Нам слово дали – вот что удивительно. Раньше-то, в текстах-то, которые господа писали, всё больше князья да генералы рассуждали, и вдруг Фердыщенке разрешили говорить! И правильно, и верно! Князей да генералов не много на свете, а Фердыщенок-то мильёны. И когда нам всем разрешат говорить, о, какой правдой зальётся тогда мир – настоящей, густой, вонючей правдой, а не фантазиями этого идиота… Потому что он ведь был настоящий идиот.
Мне ли не знать. Я сразу тогда написал в донесении – идиот чистых кровей, вредного образа мыслей и непредсказуем. Я был полицейский агент и на своём участке знал всех жильцов, и о новых лицах обязан был докладывать в часть незамедлительно. Жалованье платили. На это и жил, как выгнанный со службы и не имеющий иного дохода. На взятке меня повязали, а давали-то не мне, а при мне, товарищу моему, а я тогда не донёс. Взятка была подложная, столоначальник новый подчинённых своих проверял, а я и был ему подчинённый… Места я лишился, и дело на меня завели по доносу, пустое дело, дескать, я и раньше брал, потому и смолчал… Я запил, буянил, в участок попал, а там-то, в полиции, они возьми да и предложи, что-то смекнули они тогда, на меня глядя – вот Фердыщенко, шут и пьяница, на него никто не подумает, полезный будет агент. И дело моё растаяло, зажил я королём испанским!
Но недолго. Раскусили Фердыщенку, раскрыли Фердыщенку… Шептались про меня. «При этом при господине, дескать, нельзя ВСЕГО говорить». Чего ВСЕГО? Кому эти насекомые людишки вообще нужны были, кроме меня и полиции? И что обидно – ведь это генерал Иволгин, сумасшедший и безобразный, ляпнул просто так, чтоб меня обгадить, а Лебедев, чиновник, подхватил и разнёс, подхватил и разнёс, как злобная муха. А я ничем себя не выдал – кто ж мог угадать, что этот фантастический генерал ткнул пальцем в небо и взял да попал! Не поверили, но не выгнали. На другой участок перевели, потом, уже после всего… Ну, после того… Когда Настасья Филипповна… Когда Настасью Филипповну… Когда Настасьи Филипповны… не стало…
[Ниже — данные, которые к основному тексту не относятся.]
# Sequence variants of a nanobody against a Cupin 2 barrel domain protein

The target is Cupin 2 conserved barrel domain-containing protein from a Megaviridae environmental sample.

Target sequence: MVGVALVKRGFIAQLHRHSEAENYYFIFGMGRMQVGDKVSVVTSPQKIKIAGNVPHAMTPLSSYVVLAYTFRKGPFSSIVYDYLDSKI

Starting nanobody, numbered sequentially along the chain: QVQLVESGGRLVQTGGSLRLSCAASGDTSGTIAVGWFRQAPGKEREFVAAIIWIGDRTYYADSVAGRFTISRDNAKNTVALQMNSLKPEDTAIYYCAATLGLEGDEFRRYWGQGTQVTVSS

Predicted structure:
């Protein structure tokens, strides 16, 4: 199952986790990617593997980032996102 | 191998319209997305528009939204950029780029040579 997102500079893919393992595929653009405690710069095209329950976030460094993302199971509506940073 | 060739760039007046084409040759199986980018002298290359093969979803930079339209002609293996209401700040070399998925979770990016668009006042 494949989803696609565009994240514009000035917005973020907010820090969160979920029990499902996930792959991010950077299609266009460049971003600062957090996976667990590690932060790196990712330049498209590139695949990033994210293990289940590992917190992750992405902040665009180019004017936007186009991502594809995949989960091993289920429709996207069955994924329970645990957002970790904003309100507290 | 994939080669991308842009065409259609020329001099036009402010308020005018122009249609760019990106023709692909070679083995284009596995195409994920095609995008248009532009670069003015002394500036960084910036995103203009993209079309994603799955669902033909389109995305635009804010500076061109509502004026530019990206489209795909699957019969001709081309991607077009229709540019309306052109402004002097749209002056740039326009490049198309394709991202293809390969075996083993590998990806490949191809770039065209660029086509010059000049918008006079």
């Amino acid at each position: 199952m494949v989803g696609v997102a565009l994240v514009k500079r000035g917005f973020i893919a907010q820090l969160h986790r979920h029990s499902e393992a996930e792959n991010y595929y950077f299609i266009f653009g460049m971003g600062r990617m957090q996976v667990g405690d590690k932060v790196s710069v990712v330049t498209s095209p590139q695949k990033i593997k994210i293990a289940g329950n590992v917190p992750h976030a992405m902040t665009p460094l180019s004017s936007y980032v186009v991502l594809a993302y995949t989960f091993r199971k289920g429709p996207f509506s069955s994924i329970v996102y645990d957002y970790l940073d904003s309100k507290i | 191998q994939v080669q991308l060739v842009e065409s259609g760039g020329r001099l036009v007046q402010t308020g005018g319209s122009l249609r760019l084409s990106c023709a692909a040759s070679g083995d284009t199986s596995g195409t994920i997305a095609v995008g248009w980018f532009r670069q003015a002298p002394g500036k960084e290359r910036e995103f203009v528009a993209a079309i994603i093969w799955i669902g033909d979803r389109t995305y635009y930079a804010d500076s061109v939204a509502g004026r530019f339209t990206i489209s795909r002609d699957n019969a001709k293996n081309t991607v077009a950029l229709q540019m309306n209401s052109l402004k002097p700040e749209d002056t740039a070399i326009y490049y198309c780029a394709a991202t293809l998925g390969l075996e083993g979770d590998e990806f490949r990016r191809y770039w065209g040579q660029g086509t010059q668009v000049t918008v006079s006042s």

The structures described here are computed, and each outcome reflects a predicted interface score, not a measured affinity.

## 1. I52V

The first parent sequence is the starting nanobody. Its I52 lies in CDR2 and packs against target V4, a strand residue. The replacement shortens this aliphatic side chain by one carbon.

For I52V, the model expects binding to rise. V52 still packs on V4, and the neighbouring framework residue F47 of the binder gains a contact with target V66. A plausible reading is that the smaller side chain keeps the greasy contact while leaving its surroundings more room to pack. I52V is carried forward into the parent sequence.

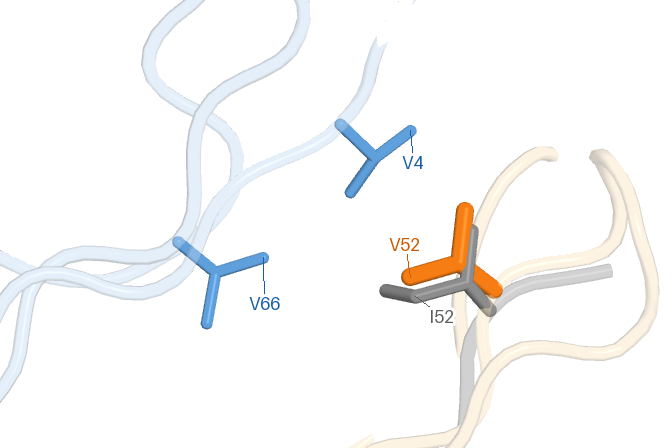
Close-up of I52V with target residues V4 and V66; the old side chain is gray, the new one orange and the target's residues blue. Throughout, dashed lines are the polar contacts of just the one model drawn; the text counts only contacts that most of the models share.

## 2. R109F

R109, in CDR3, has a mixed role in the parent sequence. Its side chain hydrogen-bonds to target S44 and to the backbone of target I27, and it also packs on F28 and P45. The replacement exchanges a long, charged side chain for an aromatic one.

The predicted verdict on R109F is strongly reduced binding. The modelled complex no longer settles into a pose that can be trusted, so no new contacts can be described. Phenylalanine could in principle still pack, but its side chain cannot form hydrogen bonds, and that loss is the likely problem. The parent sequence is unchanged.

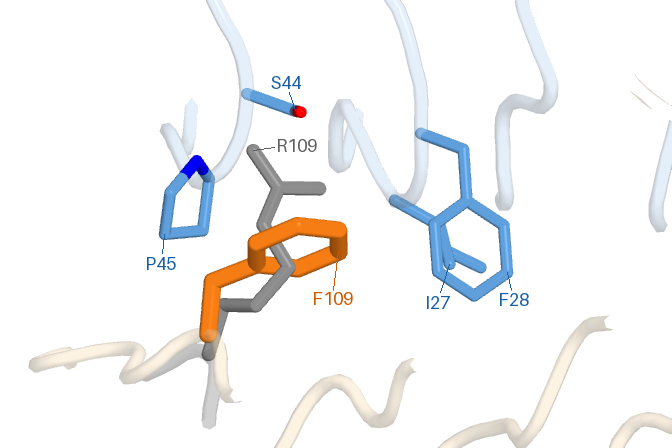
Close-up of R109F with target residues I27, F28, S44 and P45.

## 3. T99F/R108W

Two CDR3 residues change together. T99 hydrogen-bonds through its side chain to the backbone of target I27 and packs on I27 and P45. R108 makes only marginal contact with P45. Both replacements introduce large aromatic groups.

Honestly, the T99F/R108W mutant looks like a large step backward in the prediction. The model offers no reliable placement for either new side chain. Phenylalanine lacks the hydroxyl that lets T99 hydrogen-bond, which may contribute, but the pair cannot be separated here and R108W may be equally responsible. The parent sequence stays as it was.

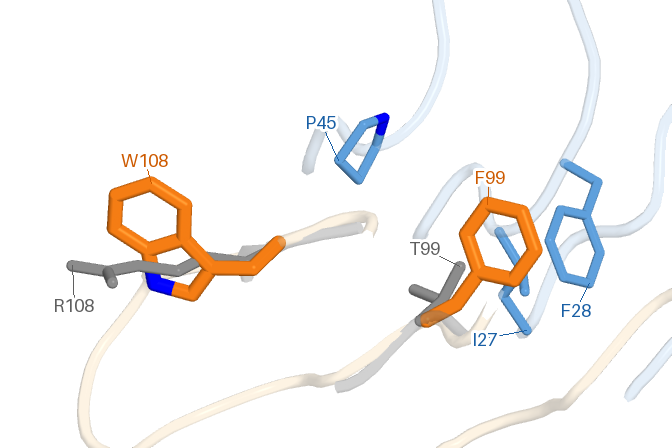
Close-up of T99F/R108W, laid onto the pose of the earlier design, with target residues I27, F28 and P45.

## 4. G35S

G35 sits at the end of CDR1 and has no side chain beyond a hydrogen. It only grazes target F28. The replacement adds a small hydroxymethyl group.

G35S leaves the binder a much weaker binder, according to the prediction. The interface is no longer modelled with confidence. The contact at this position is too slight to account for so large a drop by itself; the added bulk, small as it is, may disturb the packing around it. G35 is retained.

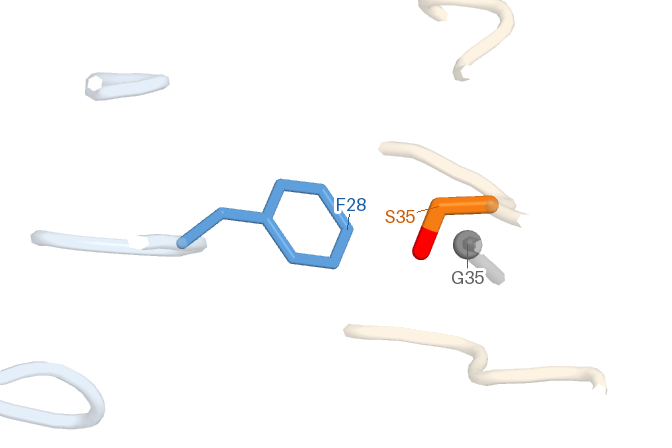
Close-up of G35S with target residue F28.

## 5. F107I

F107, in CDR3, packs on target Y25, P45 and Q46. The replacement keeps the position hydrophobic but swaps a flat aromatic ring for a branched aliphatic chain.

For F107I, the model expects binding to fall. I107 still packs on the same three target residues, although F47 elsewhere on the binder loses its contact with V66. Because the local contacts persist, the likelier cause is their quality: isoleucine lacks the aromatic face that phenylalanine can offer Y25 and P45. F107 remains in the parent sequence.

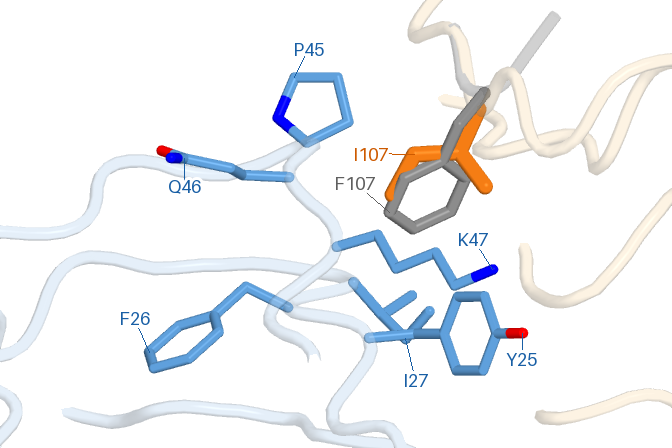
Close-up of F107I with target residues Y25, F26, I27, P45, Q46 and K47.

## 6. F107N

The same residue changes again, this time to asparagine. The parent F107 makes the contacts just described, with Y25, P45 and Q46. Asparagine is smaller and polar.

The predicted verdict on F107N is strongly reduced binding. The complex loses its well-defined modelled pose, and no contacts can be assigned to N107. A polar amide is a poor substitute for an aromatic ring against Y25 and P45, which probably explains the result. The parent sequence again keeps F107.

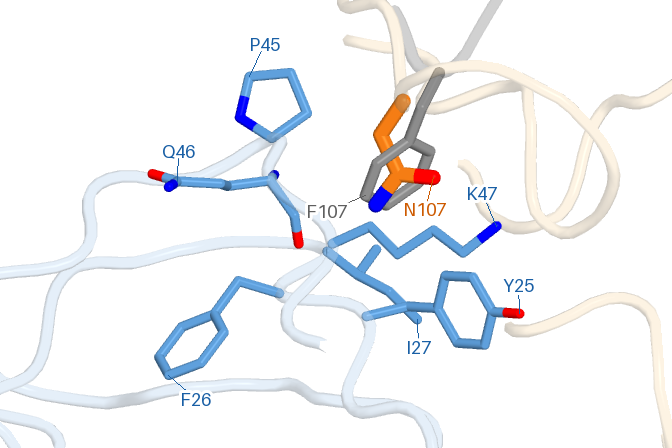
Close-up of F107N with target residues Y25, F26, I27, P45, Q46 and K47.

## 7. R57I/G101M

Я тогда жил в Петербурге, на квартире Иволгиных. Там мамаша комнаты сдавала жильцам, у неё дочь была, Варвара, сердитая такая девица крысиного вида, сыночек Гаврила, Ганя по-домашнему, глядел Наполеоном, а по-моему, просто неудачник озлобленный и без никаких талантов, потом мальчишка болтливый, Коля. И генерал наш, Ардалион, краснорожее чудовище, нахал и врун, каких свет не видывал. И ещё про меня осмеливались говорить, что я пью, когда генерал Иволгин, от горя, что разжаловали и только что под суд не отдали, пожалели за семью и преклонный возраст, пил два года без продыху, каждый Божий день. Он растратчик был, казённые деньги на одну вдову спустил, и с этой вдовой, капитаншей Терентьевой, продолжал якшаться, и ночевал у неё, и все знали. Сынок этой самой капитанши, Ипполит Терентьев, ядовитый юноша, потом целую исповедь сочинил и читал нам под липами, в Павловске, когда мы все у князя сошлись… Ипполит этот чахоточный – нахал, и дурак, и лгун, и весь обшит претензиями к мирозданию: как это, дескать, я, такой прекрасный, умирать должен, а всем плевать! Застрелиться хотел, при нас прямо, на глазах у князя, а капсюля в пистолетик забыл положить. Смех один!